Comment author: Relsqui 22 September 2010 09:26:34PM *  0 points [-]

the problem statement ... explicitly says you can't two-box if Omega decided you would one-box.

The decision is yours, Omega only foresees it.

These stop contradicting each other if you rephrase a little more precisely. It's not that you can't two-box if Omega decided you would one-box--you just don't, because in order for Omega to have decided that, you must have also decided that. Or rather, been going to decide that--and if I understand the post you linked correctly, its point is that the difference between "my decision" and "the predetermination of my decision" is not meaningful.

As far as I can tell--and I'm new to this topic, so please forgive me if this is a juvenile observation--the flaw in the problem is that it cannot be true both that the contents of the boxes are determined by your choice (via Omega's prediction), and that the contents have already been determined when you are making your choice.
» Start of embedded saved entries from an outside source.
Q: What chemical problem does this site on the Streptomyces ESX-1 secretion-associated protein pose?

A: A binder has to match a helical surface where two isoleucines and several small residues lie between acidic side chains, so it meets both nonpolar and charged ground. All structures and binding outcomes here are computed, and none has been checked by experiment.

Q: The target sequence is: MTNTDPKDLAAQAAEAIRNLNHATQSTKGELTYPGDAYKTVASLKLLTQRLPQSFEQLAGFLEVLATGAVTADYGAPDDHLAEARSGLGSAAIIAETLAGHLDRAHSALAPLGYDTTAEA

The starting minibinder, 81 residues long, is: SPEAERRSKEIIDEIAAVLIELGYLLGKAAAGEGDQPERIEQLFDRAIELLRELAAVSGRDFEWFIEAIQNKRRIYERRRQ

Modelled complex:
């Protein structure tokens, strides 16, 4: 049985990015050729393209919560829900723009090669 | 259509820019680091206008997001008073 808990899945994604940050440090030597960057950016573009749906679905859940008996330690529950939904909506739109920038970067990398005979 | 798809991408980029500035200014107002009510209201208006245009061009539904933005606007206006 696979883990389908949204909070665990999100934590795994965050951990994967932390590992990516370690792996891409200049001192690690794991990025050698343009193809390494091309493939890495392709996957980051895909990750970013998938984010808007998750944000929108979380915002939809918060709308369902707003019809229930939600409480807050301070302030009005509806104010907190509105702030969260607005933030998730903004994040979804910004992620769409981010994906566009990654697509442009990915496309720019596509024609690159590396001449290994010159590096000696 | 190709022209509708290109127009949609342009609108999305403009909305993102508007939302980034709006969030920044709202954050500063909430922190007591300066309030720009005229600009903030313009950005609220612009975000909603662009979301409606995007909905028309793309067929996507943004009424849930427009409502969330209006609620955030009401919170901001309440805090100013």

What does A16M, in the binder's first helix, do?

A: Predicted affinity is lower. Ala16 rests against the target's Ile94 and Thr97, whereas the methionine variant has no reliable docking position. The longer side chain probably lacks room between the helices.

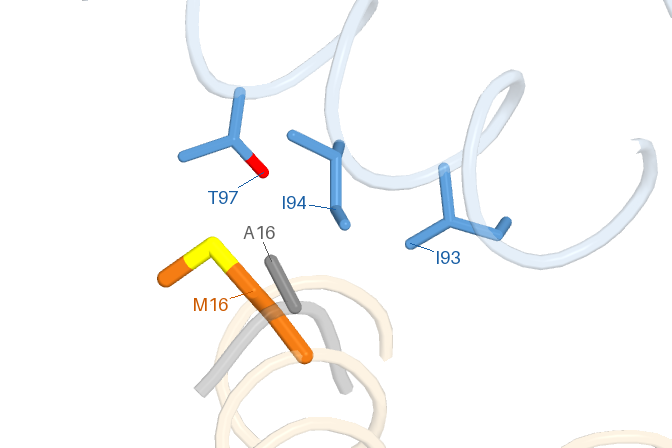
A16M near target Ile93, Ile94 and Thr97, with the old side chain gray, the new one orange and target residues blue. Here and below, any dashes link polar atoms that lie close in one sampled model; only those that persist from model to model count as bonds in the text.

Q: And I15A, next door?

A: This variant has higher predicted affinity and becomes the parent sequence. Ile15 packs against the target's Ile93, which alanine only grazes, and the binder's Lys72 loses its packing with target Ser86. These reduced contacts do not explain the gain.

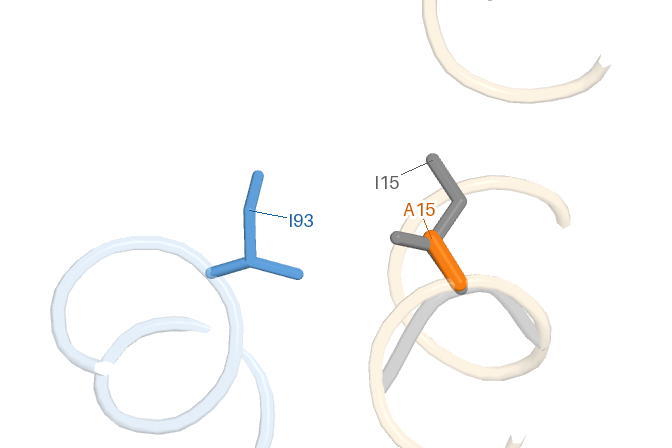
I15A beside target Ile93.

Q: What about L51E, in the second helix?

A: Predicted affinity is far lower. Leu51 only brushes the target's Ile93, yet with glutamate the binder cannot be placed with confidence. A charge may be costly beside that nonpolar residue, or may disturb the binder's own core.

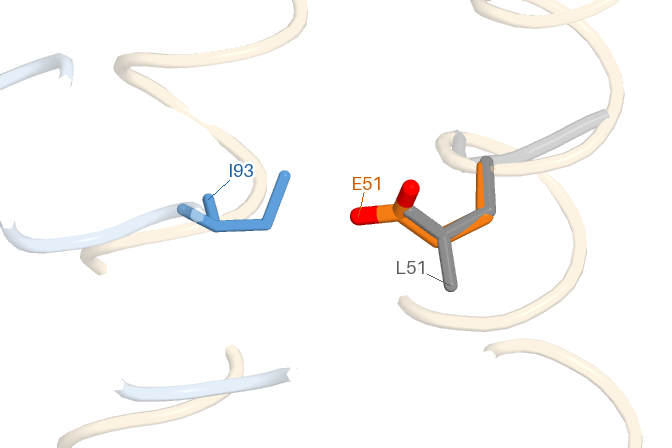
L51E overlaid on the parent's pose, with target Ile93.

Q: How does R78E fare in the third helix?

The argument for one-boxing assumes that, of those contradictory premises, the first one is true. The argument for two-boxing assumes that the second one is true.

The potential flaw in my description, in turn, is whether my simplification just now ("determined by your choice via Omega") is actually equivalent to the way it's put in the problem ("determined by Omega based on a prediction of you"). I think it is, for the reasons given above, but what do I know?

(I feel comfortable enough with this explanation that I'm quite confident I must be missing something.)

Comment author: cousin_it 06 April 2009 10:14:08AM *  0 points [-]

An aspiring Bayesian rationalist would behave like me in the original post: assume some prior over the possible implementations of Omega and work out what to do. So taboo "foresee" and propose some mechanisms as I, ciphergoth and Toby Ord did.